(Try it) A line belongs in the answer if it contains "valine"; copy every such line from the entries below.

Records from a data source:
※

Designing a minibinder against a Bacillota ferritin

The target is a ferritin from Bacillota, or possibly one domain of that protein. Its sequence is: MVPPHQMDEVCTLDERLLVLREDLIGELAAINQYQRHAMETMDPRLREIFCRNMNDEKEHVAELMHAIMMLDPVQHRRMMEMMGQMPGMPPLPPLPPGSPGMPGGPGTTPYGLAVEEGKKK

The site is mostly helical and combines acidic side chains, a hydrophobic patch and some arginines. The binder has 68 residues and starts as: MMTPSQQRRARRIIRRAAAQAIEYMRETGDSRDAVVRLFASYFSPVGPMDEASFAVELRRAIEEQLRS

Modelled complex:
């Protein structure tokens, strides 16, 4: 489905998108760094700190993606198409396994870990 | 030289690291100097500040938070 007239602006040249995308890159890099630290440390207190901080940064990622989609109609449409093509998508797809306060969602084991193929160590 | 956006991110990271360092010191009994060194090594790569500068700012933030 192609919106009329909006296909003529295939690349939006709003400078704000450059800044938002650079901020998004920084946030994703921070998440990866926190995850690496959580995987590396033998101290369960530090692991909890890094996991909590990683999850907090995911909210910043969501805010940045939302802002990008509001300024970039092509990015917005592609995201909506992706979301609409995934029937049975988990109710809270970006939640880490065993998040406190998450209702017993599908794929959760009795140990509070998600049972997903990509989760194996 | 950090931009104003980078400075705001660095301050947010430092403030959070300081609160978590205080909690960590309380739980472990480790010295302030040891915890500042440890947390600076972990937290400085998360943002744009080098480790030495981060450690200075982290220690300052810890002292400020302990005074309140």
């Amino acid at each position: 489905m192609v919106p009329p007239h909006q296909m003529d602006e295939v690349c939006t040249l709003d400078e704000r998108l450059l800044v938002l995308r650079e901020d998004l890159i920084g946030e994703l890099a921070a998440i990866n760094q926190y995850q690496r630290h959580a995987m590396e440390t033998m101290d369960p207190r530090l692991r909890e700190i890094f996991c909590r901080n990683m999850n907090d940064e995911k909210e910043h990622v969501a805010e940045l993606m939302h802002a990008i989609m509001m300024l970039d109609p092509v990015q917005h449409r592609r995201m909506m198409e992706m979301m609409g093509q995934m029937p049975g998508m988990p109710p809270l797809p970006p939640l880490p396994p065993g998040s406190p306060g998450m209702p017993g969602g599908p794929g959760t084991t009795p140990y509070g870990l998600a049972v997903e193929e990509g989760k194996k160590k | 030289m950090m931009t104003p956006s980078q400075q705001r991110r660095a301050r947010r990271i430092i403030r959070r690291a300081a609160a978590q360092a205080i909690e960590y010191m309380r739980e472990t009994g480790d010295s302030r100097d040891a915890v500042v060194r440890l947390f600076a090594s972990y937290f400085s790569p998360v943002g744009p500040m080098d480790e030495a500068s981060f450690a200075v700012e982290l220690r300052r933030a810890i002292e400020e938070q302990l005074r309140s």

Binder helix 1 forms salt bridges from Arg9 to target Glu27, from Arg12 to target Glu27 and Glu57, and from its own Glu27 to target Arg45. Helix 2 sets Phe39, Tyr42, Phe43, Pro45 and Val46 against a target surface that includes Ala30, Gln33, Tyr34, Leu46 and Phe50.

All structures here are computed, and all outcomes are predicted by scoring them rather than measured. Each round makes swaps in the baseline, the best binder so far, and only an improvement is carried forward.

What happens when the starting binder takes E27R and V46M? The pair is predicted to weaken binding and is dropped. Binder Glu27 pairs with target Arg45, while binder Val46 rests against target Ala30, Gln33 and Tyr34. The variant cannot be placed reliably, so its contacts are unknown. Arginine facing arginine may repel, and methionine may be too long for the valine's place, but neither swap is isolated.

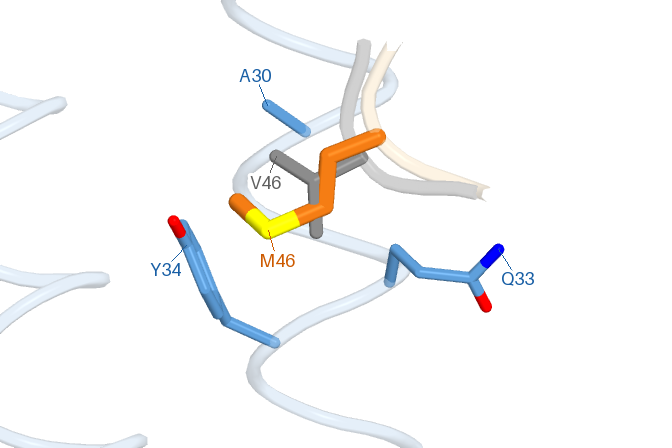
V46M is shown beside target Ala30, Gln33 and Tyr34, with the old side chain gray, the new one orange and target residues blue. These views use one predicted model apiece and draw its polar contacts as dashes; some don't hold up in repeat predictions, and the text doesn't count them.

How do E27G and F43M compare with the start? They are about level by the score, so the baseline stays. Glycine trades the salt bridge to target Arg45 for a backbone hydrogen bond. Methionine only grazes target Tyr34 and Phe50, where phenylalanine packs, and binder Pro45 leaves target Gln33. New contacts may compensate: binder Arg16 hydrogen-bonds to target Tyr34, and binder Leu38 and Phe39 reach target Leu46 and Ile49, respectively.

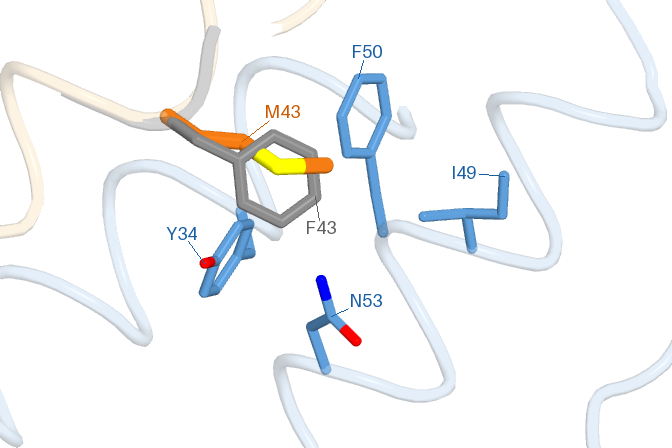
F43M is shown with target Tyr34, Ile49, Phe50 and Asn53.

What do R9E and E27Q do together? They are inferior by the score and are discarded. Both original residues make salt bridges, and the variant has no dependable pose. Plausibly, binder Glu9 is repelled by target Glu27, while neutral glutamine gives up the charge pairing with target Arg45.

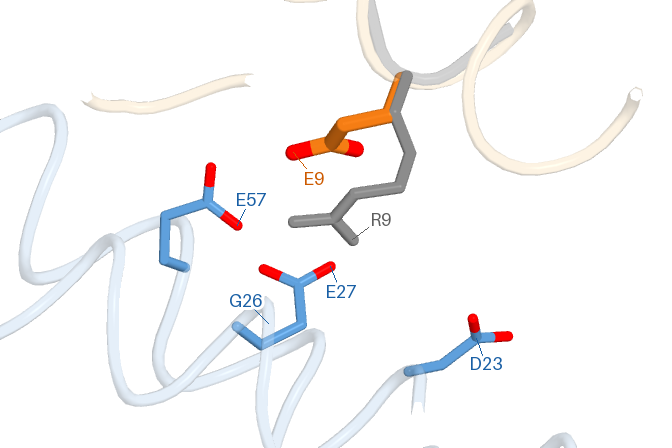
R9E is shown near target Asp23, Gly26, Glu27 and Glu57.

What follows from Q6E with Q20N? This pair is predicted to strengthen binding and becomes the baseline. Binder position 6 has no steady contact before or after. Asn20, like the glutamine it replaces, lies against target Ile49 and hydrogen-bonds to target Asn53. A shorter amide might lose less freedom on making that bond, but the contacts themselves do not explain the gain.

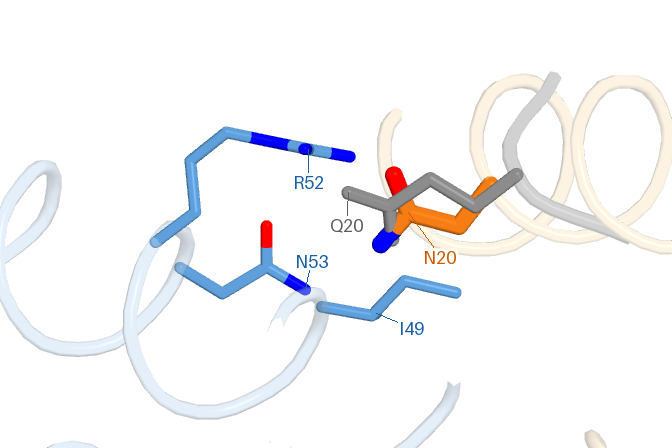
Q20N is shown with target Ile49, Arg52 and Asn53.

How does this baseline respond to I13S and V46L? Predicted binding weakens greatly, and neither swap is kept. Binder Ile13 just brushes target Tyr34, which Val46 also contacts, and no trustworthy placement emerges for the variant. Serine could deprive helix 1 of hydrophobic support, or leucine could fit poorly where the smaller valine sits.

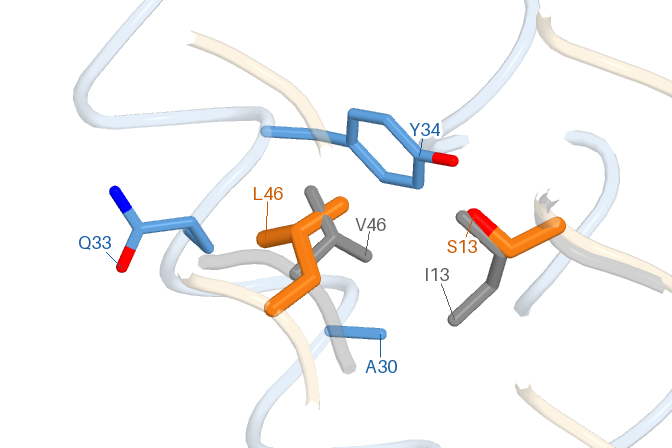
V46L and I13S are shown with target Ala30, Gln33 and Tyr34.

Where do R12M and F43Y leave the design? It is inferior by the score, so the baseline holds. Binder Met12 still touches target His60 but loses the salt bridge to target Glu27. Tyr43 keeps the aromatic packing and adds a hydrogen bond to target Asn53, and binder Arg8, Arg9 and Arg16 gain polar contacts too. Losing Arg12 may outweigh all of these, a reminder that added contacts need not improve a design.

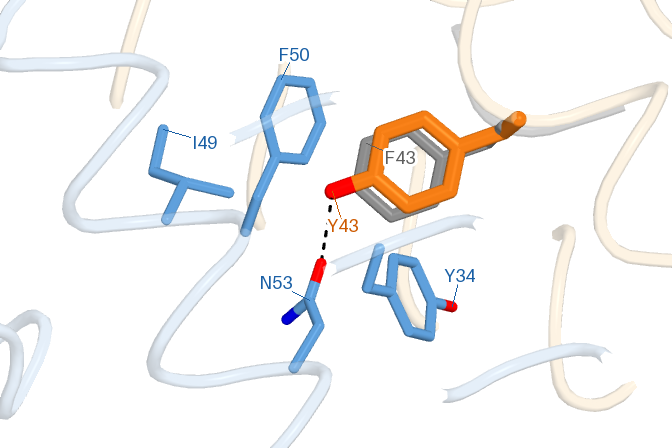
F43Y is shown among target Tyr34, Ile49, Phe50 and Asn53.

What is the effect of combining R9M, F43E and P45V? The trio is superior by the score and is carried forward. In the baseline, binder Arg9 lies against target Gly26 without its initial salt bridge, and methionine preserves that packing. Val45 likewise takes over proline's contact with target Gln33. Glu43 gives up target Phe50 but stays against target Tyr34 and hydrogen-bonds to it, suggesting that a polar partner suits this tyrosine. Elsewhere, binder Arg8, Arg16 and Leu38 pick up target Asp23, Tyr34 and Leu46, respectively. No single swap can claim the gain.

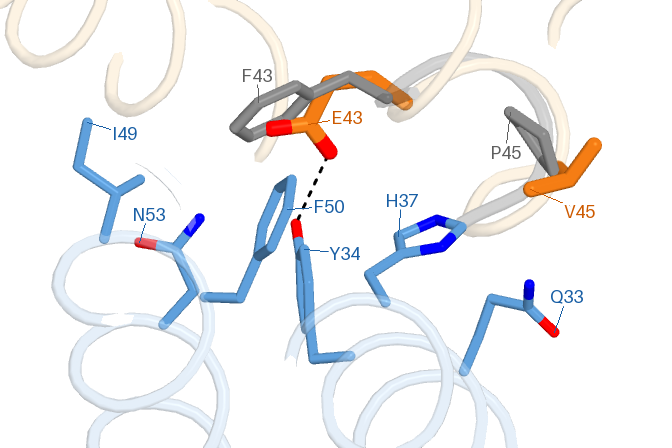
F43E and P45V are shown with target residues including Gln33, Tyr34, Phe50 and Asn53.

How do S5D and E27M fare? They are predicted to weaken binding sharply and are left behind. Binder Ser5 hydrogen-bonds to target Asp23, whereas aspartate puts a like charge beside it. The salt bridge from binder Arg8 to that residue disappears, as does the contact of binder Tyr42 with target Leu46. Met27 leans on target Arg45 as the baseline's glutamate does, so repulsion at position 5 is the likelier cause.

※

(Your solution)
What happens when the starting binder takes E27R and V46M? The pair is predicted to weaken binding and is dropped. Binder Glu27 pairs with target Arg45, while binder Val46 rests against target Ala30, Gln33 and Tyr34. The variant cannot be placed reliably, so its contacts are unknown. Arginine facing arginine may repel, and methionine may be too long for the valine's place, but neither swap is isolated.
How does this baseline respond to I13S and V46L? Predicted binding weakens greatly, and neither swap is kept. Binder Ile13 just brushes target Tyr34, which Val46 also contacts, and no trustworthy placement emerges for the variant. Serine could deprive helix 1 of hydrophobic support, or leucine could fit poorly where the smaller valine sits.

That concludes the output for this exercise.